Isolate every line in the records below with "GreA" in it.

[Stored records]
* * *

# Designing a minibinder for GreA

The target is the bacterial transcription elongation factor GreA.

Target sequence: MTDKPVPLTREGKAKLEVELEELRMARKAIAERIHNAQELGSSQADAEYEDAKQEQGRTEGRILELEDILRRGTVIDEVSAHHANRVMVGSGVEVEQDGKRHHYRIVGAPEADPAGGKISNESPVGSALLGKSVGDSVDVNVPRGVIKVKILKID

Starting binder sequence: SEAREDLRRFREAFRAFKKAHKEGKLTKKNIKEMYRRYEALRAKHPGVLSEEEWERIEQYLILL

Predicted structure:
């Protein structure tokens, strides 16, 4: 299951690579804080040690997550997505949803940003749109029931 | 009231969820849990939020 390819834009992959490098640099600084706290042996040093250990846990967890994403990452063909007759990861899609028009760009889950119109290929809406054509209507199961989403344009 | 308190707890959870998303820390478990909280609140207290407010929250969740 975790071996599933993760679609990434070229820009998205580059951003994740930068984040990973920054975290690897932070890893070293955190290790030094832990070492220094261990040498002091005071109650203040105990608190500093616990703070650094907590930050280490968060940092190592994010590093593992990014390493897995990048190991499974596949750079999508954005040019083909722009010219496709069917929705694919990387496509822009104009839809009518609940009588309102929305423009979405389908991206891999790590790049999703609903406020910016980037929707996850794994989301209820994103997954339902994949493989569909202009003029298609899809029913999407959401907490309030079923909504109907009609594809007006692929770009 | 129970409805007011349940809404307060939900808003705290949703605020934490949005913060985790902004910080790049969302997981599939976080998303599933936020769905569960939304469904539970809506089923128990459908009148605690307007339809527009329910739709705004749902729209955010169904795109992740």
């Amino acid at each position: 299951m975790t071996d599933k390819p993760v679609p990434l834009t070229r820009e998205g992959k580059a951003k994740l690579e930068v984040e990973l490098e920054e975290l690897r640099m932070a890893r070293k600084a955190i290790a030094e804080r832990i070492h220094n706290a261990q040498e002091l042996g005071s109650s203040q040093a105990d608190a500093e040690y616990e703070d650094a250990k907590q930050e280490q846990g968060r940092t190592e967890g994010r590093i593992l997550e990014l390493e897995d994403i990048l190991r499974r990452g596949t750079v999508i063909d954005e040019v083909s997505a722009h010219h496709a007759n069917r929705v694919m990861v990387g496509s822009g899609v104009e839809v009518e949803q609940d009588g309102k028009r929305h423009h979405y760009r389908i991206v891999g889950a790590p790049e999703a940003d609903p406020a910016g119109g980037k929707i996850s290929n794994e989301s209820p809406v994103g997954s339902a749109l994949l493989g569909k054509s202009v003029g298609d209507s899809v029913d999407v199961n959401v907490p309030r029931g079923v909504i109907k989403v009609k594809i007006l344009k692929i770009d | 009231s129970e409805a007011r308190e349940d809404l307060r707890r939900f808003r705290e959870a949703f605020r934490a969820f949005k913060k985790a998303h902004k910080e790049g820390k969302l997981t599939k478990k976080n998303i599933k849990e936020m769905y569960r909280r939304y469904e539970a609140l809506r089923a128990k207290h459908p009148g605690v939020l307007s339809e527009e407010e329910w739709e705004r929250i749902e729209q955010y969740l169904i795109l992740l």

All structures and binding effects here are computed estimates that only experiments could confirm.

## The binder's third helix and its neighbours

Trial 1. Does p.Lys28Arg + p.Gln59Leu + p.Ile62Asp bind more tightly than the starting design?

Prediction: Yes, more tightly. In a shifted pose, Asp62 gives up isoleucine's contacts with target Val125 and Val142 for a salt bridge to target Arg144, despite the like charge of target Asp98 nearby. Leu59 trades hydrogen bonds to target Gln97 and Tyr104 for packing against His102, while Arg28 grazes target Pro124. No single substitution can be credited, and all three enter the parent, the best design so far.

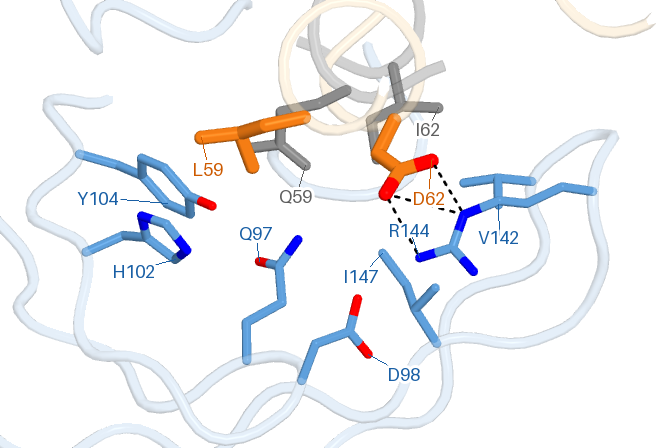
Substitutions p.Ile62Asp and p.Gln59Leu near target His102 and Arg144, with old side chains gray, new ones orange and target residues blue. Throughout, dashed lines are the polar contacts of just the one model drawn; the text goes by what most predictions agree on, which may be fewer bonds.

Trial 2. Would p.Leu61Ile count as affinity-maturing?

* * *

◆ **Problem solution**:
# Designing a minibinder for GreA
The target is the bacterial transcription elongation factor GreA.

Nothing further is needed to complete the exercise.